To get back from the Bitches, under "normal conditions", eddy-hop to the last rock (which will be considerably smaller than on the way out). From here punch into the current aiming for land and paddling through a series of haystack waves. Soon there is smooth, calmer water but DO NOT RELAX this is the water heading for Horse Rock 800 metres on your left (north hopefully!).

Now turn the revs up and keep track of your sideways motion by watching the land. Once past the Horse you can slacken off, as paddling too far toward land will put you into the St Justinian's eddy travelling the wrong way. Aim for the cliffs west (left) of the lifeboat house. Just as they approach, a 'conveyer belt' eddy pushes back towards the harbour. Get out, shoulder your boat and run up the steps to straighten your legs out.

Alternative routes

If you have doubts that someone in your group can't make the route above Horse Rock, there is a second option. From the last "Bitch", head into the main current and follow this north without heading too far towards land. Once you are past Horse Rock (watch out for a strong back eddy feeding it), then paddle directly towards the cliffs and pick up the eddy close to the shore. It takes a little longer but is less stressfull for inexperienced, tired or nervous paddlers.

More options

There is also an option of paddling back to Whitesands Beach - 4 long kilometres in a play boat - or carry your boat over the Bitches and paddle back upstream a bit to ferry glide above the narrows or simply sit it out in Ramsey Island's harbour until the current slackens or conditions improve.

Tides and Weather

Traditionally, paddlers have used High Water at Milford Haven to predict paddle out and return times. This website continues to do the same. You can use HW in Ramsey Sound but make sure you alter your calculations to match, and note that the times, heights and ranges will be different. Periods of high barometric presure can reduce the height of the main wave. The basic tides are given here, but you need to confirm local conditions closer to the day and before you set out. If you're uncertain, ask one of the local kayak guides or boat operators.

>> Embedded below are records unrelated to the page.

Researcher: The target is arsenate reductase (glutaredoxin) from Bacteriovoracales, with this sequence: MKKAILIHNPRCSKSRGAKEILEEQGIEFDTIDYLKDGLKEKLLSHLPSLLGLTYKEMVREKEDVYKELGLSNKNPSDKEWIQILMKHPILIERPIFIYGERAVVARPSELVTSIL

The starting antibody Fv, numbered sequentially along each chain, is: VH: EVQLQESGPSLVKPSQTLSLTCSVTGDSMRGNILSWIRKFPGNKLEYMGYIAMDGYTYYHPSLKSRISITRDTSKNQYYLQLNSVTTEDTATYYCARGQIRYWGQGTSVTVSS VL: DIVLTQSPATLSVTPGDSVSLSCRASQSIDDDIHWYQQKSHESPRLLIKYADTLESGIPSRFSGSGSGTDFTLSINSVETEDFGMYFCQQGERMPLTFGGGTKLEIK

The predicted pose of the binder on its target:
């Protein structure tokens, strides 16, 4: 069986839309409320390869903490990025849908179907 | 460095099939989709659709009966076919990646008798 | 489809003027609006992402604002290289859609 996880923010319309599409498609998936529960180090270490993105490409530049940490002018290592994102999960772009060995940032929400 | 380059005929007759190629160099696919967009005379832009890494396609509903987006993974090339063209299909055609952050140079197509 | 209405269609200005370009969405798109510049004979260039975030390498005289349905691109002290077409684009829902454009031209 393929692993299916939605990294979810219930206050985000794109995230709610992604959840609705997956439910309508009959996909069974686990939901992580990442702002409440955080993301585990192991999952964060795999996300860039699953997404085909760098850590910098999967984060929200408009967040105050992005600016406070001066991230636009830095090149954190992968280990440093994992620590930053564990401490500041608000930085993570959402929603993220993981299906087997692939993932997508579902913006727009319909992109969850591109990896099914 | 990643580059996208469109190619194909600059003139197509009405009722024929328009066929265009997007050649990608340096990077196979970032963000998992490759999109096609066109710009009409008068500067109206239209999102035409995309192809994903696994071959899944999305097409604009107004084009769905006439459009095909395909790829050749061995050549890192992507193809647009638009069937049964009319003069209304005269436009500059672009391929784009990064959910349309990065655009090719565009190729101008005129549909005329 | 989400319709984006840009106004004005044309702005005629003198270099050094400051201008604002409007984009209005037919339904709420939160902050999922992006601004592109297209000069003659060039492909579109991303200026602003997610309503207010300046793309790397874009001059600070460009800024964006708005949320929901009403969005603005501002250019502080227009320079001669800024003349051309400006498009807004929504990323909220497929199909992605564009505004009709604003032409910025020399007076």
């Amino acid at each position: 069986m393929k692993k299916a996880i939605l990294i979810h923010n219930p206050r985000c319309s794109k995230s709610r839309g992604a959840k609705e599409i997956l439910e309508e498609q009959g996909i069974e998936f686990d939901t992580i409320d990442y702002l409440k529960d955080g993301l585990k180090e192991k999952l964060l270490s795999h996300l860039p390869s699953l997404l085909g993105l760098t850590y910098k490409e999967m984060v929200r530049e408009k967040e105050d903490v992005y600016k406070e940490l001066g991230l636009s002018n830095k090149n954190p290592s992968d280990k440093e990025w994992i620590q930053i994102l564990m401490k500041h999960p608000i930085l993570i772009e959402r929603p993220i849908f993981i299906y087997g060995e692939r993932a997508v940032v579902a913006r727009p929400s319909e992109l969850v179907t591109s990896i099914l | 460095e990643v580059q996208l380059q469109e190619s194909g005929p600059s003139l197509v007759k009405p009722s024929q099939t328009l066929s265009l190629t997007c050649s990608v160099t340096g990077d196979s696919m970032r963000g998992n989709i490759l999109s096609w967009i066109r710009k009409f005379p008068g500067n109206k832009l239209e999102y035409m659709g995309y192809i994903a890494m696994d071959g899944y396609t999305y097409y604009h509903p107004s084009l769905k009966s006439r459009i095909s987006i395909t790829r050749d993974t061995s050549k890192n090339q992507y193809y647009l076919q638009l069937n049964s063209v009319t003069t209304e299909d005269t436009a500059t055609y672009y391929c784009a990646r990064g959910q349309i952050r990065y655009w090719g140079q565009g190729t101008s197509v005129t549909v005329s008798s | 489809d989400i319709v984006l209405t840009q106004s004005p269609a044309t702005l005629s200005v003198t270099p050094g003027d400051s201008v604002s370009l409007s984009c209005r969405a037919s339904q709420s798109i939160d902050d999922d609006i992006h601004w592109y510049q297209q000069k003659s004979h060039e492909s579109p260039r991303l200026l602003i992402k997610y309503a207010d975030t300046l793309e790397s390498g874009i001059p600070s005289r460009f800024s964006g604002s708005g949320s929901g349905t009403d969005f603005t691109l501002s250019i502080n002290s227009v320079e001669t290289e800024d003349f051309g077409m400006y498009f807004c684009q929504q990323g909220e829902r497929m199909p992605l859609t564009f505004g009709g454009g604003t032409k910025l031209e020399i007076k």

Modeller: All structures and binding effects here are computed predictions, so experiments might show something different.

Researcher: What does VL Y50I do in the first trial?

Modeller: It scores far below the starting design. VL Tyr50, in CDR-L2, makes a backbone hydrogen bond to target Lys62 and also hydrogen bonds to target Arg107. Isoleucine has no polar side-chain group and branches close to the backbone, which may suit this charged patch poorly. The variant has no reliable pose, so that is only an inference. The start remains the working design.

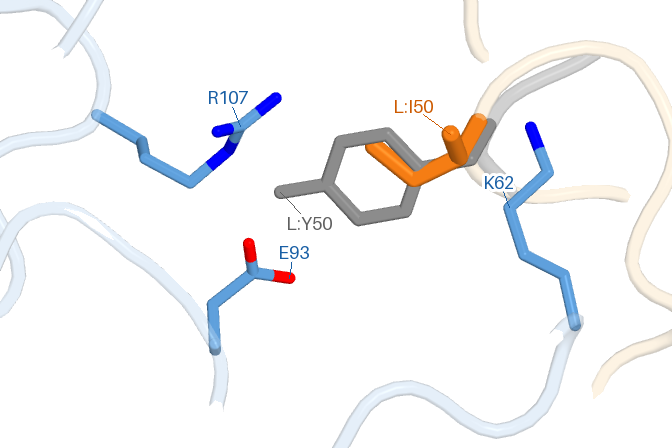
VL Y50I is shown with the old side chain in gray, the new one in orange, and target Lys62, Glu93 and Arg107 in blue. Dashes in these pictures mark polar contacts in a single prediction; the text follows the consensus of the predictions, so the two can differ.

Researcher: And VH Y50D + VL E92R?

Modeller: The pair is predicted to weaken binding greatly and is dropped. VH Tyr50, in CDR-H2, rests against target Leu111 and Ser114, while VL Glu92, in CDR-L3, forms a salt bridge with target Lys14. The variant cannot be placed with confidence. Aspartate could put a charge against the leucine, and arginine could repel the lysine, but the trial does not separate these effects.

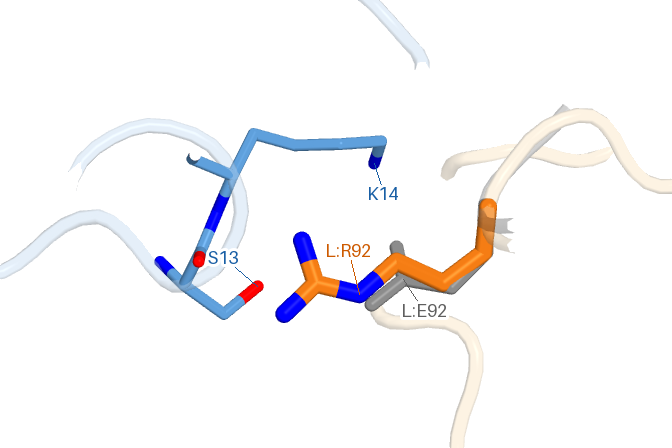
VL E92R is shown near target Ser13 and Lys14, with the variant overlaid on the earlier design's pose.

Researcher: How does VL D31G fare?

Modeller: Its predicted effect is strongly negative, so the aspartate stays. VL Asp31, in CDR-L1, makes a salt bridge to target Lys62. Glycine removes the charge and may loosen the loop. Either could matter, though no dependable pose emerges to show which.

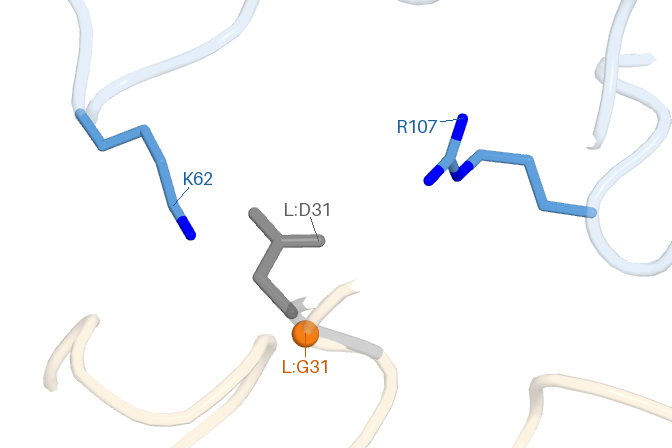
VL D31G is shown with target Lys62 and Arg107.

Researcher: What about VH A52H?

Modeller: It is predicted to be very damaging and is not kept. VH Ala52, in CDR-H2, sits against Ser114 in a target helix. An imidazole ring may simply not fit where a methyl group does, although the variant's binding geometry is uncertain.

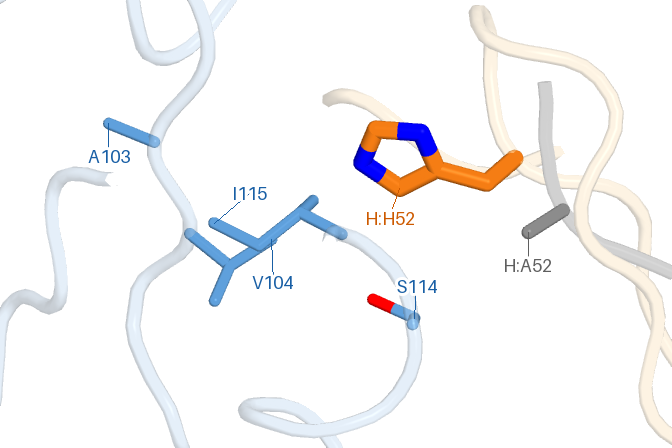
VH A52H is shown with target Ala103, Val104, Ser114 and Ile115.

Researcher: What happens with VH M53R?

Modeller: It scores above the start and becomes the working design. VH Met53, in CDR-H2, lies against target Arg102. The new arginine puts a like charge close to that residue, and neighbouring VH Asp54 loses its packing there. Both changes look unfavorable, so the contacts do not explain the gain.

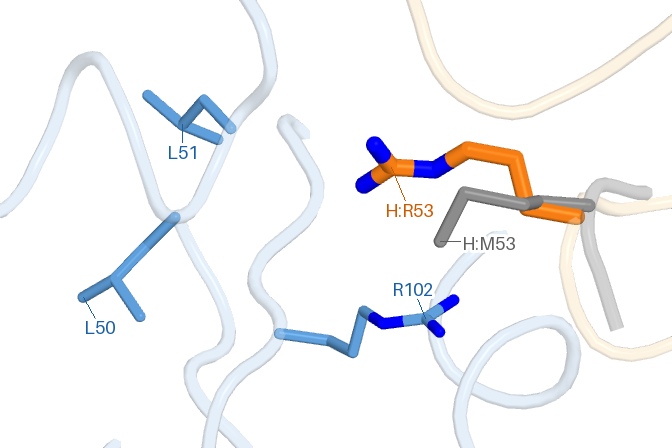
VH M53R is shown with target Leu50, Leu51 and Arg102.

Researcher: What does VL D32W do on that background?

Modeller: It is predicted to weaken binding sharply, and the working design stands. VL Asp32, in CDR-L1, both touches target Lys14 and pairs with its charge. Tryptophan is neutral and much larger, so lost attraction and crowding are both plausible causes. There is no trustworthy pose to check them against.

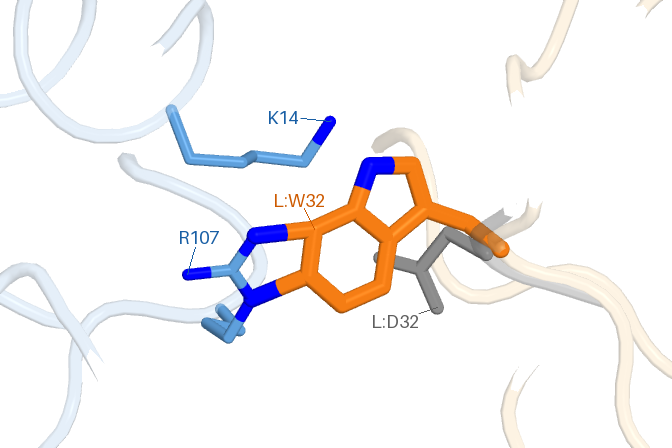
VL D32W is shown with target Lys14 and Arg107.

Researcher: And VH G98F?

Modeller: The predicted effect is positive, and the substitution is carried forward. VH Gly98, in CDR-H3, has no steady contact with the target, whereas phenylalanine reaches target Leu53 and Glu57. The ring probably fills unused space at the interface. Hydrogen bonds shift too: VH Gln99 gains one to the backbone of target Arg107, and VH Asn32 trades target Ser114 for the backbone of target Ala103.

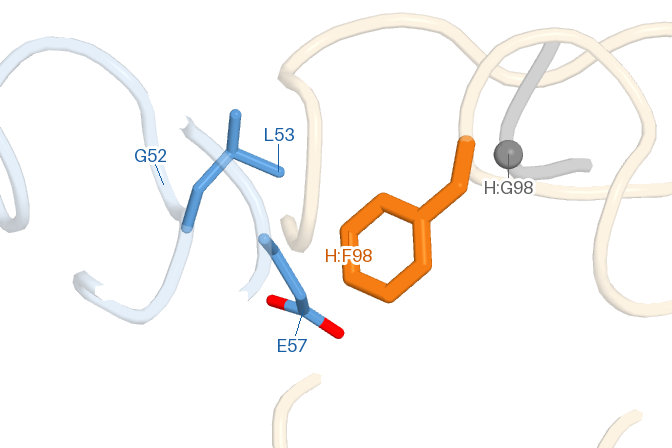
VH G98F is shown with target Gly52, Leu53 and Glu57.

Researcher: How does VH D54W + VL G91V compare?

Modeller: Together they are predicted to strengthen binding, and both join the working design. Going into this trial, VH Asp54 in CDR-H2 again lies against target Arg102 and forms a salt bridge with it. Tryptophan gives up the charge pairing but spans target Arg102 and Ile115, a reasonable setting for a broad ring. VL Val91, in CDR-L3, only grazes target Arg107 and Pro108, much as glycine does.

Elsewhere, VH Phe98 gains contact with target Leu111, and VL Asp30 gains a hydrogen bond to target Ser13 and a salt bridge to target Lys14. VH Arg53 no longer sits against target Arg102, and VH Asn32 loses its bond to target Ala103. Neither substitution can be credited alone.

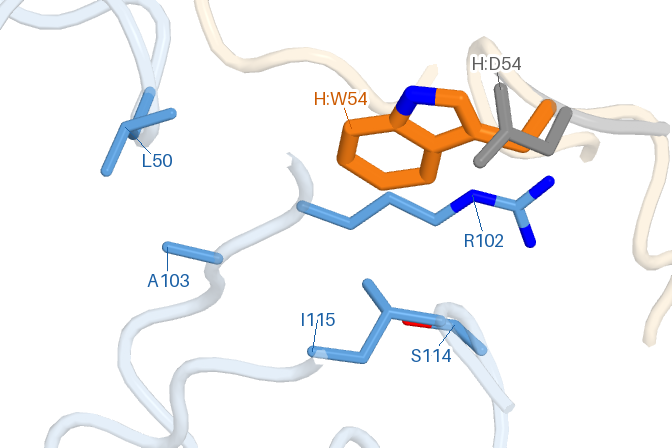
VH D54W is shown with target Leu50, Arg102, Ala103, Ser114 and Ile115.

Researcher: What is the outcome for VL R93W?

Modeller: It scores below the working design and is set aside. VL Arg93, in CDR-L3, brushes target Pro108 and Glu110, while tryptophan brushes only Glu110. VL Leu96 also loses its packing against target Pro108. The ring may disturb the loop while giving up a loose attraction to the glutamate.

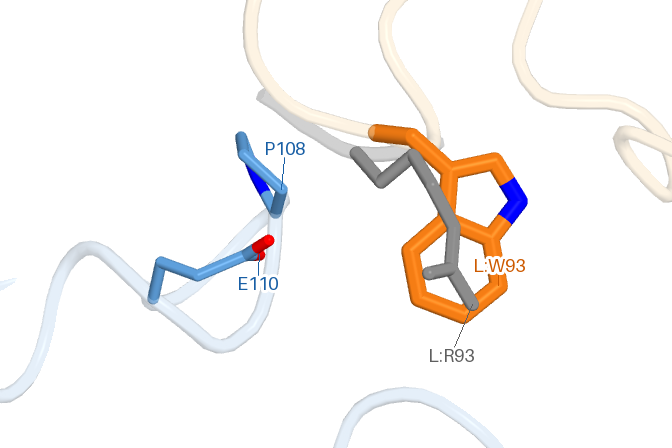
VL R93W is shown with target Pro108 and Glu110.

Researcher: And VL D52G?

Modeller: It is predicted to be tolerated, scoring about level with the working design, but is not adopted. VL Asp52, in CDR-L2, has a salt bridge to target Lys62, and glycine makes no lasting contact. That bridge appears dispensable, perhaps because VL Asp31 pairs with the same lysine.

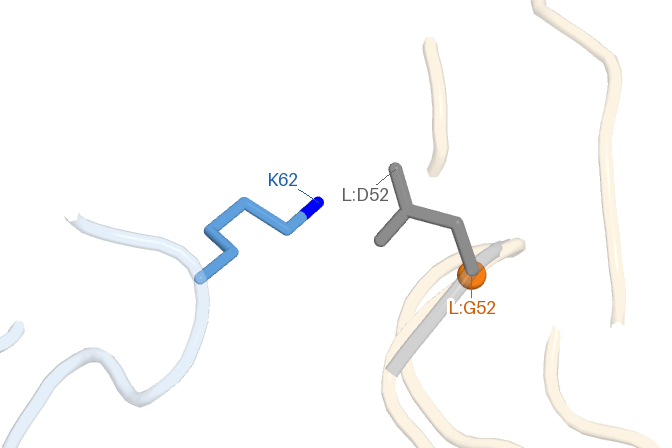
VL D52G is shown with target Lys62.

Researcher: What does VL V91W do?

copyright Ride Surf Kayaks

Ramsey Sound - more than just water

When you're out there, take a moment to empty your sinuses and have a look around you. Ramsey Island and parts of the Sound are protected as a nature reserve. Use your common sense when dealing with wildlife and make sure you have read and understood the Pembrokeshire Marine Code, adapted specifically for kayakers: www.pembrokeshiremarinecode.org.uk and check the maps.